Think of the Wii U as the Nintendo DS for your television. While it seemed strange at first, the second screen on the DS ended up serving a variety of functions, depending on the game. Likewise, developers are likely to discover a number of uses for the New Controller’s second screen, whether it simply serves as a place to put extra menus or acts as an augmented-reality “window” that you can move around to explore your in-game surroundings.

The old: Nintendo didn’t announce any games of their own for the Wii U, instead touting commitments from outside developers who will bring their shopworn wares to the new machine. EA will produce a new Madden for the console, as they have for every electronic device in history, and Capcom will churn out a couple thousand Resident Evil games.

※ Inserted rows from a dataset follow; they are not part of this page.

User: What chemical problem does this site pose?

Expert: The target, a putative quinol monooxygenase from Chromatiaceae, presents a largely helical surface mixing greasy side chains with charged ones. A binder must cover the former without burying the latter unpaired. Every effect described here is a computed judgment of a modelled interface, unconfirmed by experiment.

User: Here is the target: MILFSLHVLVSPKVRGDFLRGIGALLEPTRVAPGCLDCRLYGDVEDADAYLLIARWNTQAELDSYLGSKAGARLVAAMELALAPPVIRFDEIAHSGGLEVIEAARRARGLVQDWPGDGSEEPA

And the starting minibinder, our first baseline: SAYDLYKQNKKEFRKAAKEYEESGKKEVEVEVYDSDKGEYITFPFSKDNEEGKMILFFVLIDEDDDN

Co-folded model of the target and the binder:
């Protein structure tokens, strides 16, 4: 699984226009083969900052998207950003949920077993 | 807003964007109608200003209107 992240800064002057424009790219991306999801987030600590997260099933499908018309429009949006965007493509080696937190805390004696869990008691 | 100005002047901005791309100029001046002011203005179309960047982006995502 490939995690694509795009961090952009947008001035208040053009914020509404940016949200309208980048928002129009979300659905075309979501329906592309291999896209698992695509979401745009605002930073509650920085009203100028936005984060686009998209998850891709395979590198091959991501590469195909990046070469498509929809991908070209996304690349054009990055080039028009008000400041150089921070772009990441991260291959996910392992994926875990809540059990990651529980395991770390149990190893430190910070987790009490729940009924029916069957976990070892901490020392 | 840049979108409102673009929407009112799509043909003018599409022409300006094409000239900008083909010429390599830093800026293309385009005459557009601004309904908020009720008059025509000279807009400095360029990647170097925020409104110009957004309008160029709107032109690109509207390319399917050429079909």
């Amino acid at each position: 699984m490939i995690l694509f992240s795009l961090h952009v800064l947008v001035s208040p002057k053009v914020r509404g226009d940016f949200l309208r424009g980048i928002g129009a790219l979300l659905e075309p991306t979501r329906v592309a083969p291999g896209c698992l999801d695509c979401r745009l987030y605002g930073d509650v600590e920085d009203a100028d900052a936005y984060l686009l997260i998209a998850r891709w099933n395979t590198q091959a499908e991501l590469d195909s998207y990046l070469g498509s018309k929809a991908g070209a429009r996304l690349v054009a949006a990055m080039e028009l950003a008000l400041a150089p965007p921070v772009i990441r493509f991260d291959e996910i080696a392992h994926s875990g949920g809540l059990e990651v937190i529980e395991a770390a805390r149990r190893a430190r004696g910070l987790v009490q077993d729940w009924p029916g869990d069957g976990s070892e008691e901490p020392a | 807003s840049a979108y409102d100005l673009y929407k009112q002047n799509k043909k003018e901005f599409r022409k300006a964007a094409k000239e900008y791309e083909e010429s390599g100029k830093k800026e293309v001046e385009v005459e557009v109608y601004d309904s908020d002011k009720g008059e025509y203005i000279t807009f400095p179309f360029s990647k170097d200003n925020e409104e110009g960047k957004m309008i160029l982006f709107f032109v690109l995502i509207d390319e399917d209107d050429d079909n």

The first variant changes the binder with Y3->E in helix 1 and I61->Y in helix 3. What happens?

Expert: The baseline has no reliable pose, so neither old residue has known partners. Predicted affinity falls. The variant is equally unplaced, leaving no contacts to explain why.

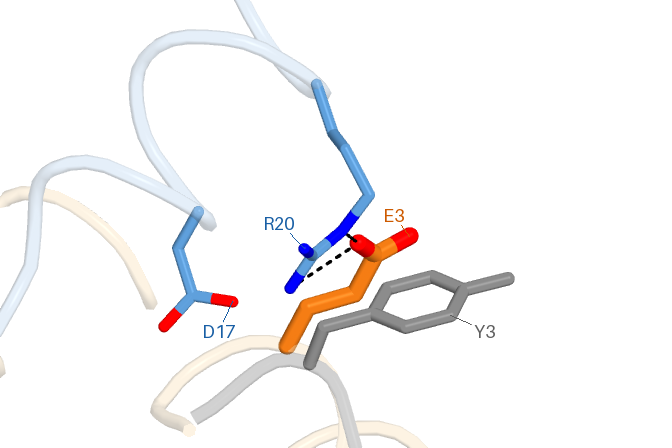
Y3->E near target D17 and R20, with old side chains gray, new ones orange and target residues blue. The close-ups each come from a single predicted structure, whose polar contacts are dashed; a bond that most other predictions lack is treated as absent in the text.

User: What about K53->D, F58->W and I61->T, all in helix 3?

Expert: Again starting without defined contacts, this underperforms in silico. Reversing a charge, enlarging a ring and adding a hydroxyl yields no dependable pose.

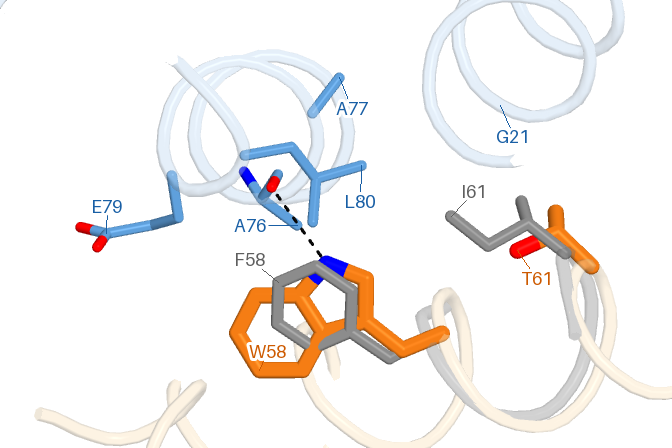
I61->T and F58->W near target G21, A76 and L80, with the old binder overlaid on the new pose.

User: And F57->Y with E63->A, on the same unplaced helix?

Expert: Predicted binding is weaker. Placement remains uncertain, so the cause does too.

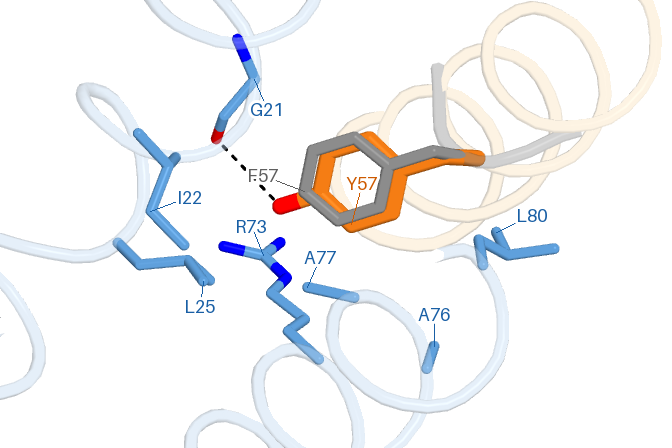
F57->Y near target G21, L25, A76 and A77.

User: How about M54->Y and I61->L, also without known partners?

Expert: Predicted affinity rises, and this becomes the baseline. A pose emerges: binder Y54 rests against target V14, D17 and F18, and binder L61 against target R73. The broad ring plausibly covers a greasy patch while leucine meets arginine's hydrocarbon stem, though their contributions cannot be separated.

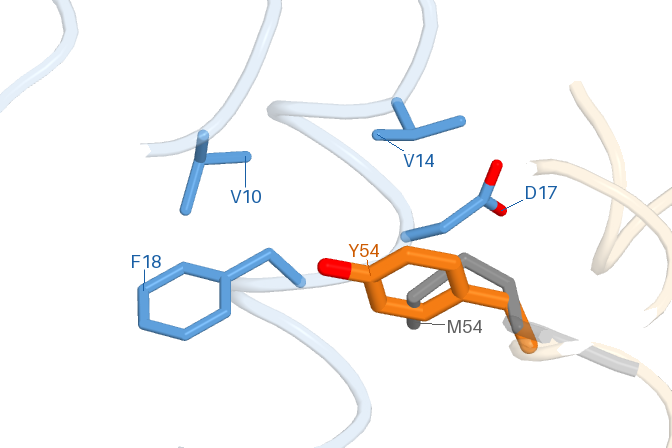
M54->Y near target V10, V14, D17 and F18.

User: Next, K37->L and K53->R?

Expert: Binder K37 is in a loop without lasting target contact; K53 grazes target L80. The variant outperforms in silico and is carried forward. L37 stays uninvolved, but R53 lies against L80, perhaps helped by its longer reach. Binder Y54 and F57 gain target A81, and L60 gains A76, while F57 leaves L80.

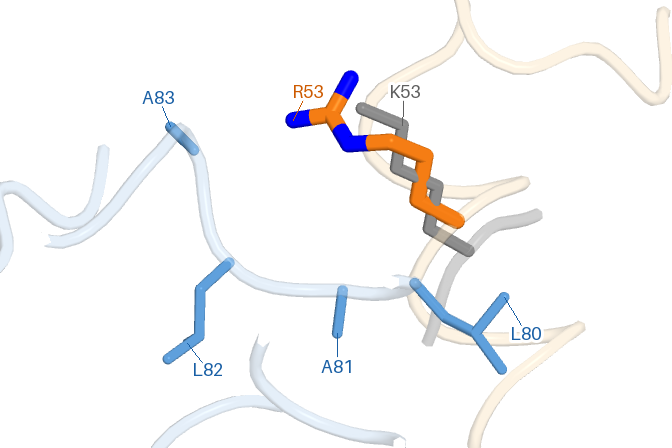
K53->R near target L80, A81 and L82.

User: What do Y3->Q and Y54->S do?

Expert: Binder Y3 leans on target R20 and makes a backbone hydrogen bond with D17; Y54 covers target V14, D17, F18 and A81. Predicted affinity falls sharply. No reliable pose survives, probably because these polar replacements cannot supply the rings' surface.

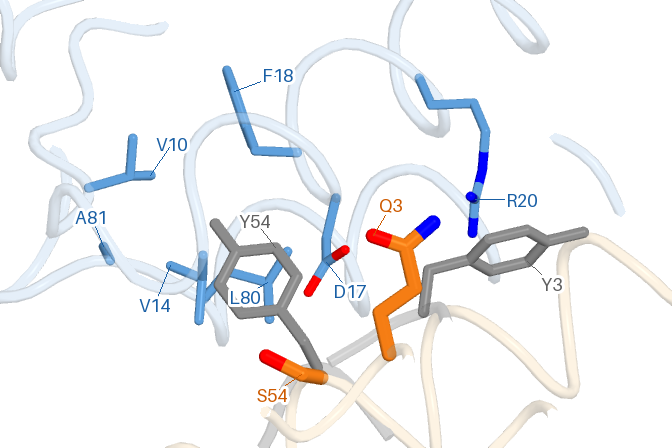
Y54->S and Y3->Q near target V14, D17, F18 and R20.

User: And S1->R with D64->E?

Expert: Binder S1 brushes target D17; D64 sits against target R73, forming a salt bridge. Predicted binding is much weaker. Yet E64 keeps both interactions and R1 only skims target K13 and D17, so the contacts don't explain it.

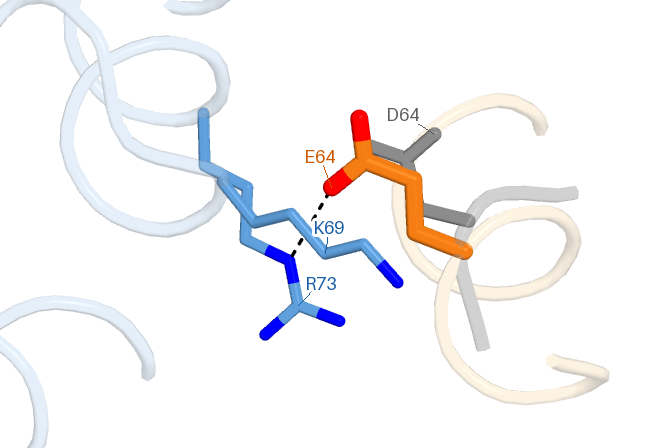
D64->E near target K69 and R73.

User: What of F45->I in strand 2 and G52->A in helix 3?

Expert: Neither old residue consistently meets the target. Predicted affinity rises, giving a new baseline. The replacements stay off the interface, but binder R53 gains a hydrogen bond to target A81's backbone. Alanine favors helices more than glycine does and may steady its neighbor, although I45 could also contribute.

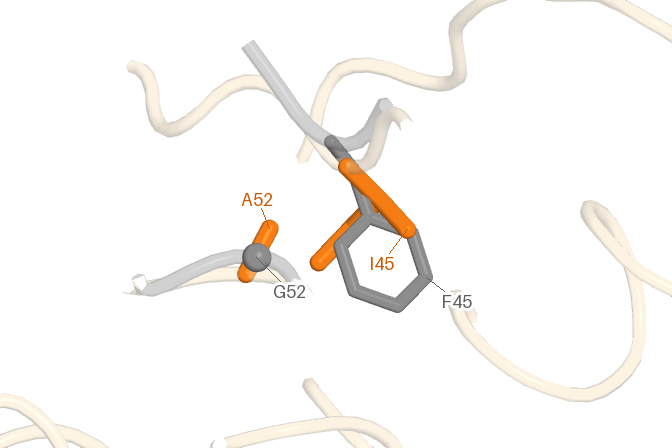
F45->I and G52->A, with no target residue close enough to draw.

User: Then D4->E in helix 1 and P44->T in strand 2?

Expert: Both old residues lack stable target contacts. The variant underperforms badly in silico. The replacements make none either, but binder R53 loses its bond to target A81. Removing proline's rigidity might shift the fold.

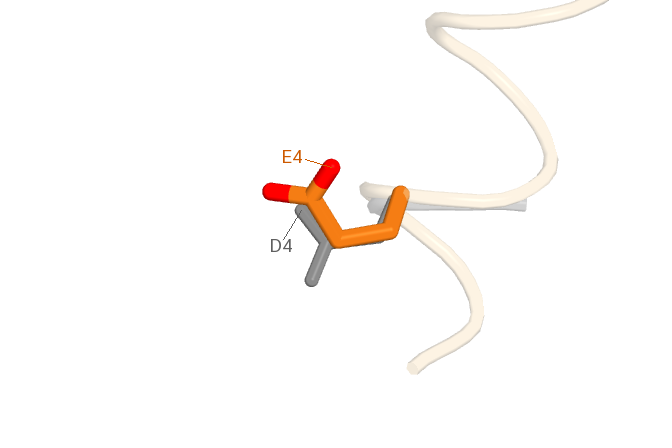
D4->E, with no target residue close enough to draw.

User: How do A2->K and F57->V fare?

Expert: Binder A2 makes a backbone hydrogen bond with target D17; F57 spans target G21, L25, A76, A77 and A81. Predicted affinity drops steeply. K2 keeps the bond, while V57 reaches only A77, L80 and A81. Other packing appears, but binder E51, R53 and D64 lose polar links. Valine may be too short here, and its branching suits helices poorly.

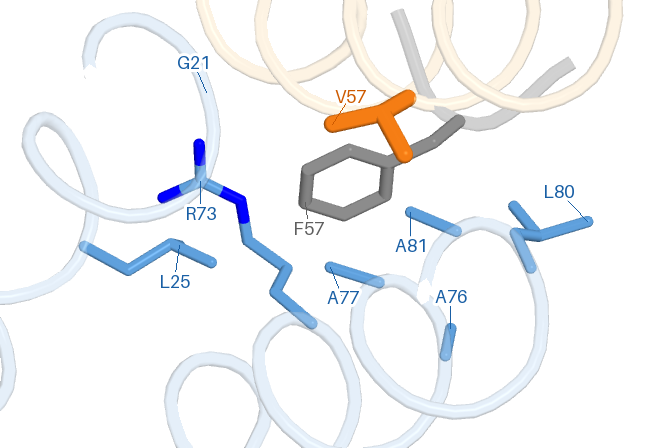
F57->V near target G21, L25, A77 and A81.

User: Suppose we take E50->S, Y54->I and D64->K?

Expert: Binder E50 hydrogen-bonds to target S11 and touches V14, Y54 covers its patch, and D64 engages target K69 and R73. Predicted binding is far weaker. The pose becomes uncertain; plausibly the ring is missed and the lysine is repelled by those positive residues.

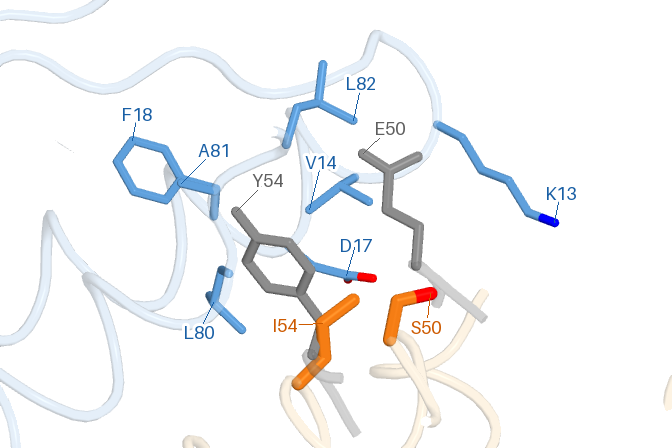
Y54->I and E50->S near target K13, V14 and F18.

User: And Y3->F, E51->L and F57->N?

The new-ish: Although nobody from Nintendo would confirm this, it looks like the Wii U will only be able to handle one New Controller at a time. For multiplayer games, everybody else will have to use the familiar Wiimote. Yet Nintendo may use this limitation to their advantage. At their E3 booth, they presented a neat five-player prototype game called Chase Mii. The player with the New Controller took on the role of Mario, and everyone else played as toadstool guys chasing Mario around a maze. The object was for any of the Toads to grab fleeing Mario before time ran out. Team Toadstool had the advantage of numbers, but the Mario player had a bird’s-eye view of the entire maze on his New Controller. Great fun ensued. That type of information imbalance is only possible with the Wii U’s auxiliary screen; Chase Mii provided a taste of how Nintendo might exploit this unusual platform.